Catherine Russell, directrice générale de l'UNICEF
« Partout au Soudan, les mères et les enfants dépérissent à cause de la malnutrition. La guerre en cours les a privés de tout ce dont ils ont besoin pour survivre : nourriture, soutien médical et abri. cette crise risque de devenir la plus grande crise alimentaire au monde », a déclaré la Directrice exécutive du PAM, Cindy McCain. « Des millions de vies sont en jeu et la communauté internationale doit agir maintenant, sinon nous risquons de perdre une génération entière d'enfants. »
« La malnutrition n'est pas une crise ponctuelle. Les enfants malnutris sont confrontés toute leur vie à des problèmes de développement et à des problèmes de santé et sont également plus susceptibles de mourir de maladies infectieuses », a déclaré le Directeur général de l'OMS, Tedros Adhanom Ghebreyesus. « Le temps presse, ce qui rapproche les mères et les enfants soudanais de la famine. L'OMS et ses partenaires travaillent sur le terrain pour prévenir et traiter la malnutrition aiguë afin de sauver de précieuses vies, mais nous avons besoin d'un accès humanitaire durable et d'un soutien financier complet pour pouvoir y parvenir. «
Le rapport reconnaît des lacunes dans les données dues aux difficultés d’accès aux points chauds du conflit. Malgré cela, les agences craignent que la situation soit extrêmement critique et continue de se détériorer. Les lacunes en matière de données sont en elles-mêmes révélatrices d’un manque d’accès humanitaire vital dans les zones les plus touchées. Toutes les options doivent être utilisées pour atteindre les populations qui en ont le plus besoin.
Au cours des prochains mois, la situation des enfants et des mères soudanaises ne fera qu'empirer : la saison des pluies, qui coupera les communautés et augmentera les taux de maladie, commence en juin. Le Soudan entre également dans la période de soudure, une période entre les récoltes où les stocks alimentaires sont traditionnellement faibles. Cela est particulièrement pertinent cette année, car des rapports indiquent déjà que la production agricole en 2023 a été inférieure à la normale, en raison de l’insécurité et des déplacements.
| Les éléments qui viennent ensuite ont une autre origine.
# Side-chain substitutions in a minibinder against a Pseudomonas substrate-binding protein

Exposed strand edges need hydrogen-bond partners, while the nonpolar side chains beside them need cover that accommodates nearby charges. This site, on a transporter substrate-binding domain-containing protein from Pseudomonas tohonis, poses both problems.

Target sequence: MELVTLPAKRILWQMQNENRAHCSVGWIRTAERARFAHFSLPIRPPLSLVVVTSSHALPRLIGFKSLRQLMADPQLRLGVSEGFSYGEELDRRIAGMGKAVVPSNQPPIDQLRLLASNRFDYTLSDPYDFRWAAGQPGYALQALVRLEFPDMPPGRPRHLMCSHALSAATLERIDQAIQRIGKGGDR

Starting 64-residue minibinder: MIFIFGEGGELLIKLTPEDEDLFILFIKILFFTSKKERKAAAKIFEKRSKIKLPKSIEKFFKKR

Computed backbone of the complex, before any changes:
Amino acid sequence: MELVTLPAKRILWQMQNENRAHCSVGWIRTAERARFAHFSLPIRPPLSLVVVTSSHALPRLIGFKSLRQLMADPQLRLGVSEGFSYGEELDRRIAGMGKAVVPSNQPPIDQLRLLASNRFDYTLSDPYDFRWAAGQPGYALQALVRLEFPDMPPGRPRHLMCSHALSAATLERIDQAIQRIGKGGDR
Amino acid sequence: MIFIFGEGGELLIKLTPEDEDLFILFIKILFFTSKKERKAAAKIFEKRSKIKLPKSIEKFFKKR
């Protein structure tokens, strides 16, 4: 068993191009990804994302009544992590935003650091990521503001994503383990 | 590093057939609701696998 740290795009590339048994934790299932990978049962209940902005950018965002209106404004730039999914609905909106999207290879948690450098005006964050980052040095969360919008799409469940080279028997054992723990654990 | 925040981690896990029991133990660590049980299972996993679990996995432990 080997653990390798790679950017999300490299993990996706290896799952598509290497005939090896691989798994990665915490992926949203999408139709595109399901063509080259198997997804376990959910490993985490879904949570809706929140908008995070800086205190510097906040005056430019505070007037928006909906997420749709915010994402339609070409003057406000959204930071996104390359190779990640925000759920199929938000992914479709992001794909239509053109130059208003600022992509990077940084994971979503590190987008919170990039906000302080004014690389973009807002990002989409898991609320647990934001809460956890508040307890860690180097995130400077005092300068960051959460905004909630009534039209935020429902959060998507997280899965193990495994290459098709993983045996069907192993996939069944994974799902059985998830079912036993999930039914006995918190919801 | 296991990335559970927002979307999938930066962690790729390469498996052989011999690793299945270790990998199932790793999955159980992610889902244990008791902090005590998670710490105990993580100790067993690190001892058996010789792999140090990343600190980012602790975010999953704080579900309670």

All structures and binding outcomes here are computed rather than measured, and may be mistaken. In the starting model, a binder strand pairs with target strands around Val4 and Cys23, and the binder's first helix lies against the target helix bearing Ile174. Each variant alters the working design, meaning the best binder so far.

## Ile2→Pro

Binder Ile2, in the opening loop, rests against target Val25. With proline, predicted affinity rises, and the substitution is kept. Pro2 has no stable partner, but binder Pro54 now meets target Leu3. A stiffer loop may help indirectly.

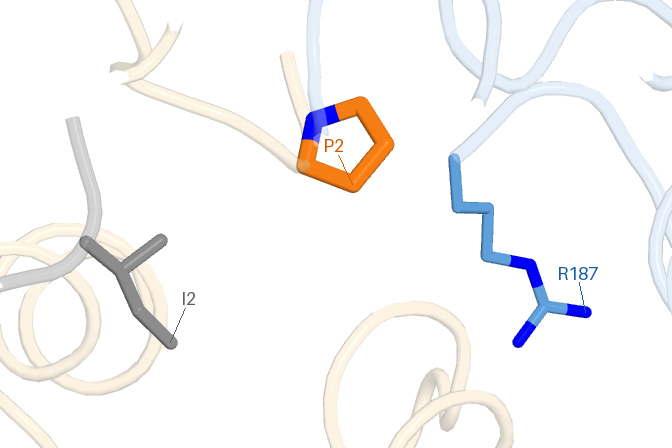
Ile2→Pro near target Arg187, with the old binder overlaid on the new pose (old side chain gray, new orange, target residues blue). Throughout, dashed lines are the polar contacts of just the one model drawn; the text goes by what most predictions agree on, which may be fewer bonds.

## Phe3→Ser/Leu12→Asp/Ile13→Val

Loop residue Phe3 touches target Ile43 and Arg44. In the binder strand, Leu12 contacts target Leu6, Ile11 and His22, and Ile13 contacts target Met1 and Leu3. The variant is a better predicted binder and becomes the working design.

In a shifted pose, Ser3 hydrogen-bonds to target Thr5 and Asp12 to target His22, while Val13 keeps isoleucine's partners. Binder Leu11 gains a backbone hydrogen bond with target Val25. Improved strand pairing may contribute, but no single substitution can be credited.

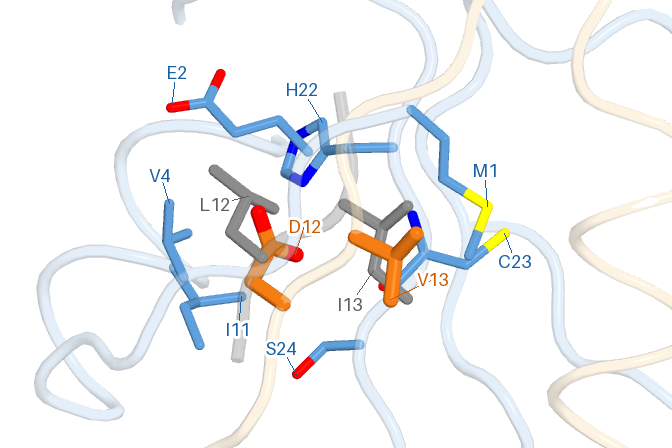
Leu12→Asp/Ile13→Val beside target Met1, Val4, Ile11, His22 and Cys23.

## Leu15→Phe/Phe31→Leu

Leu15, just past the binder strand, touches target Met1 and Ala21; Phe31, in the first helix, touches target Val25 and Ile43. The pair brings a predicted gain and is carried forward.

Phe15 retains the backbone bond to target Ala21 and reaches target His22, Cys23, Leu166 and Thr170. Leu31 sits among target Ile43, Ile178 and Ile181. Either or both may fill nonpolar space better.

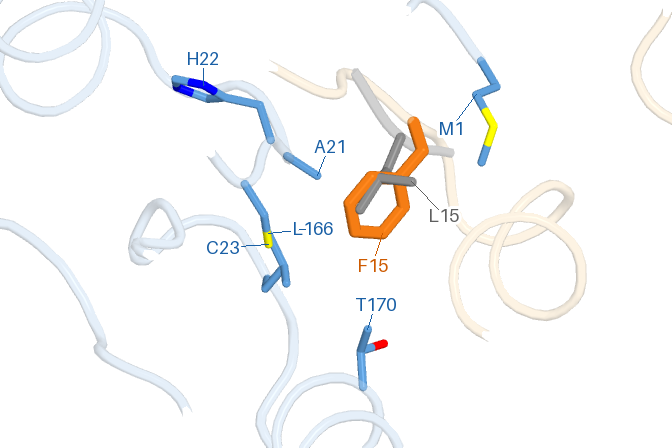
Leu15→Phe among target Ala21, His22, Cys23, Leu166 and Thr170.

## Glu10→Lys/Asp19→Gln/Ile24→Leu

Les agences appellent à un accès immédiat, sans entrave et cohérent aux communautés qui subissent les pires effets du conflit brutal et prolongé, par toutes les routes transfrontalières possibles avec les pays voisins, ainsi qu'à une désescalade de la situation à El Salvador. Fasher et un cessez-le-feu national. Nous comptons également sur un soutien renouvelé et accru de la part des donateurs. La fenêtre permettant d’éviter le pire se ferme rapidement.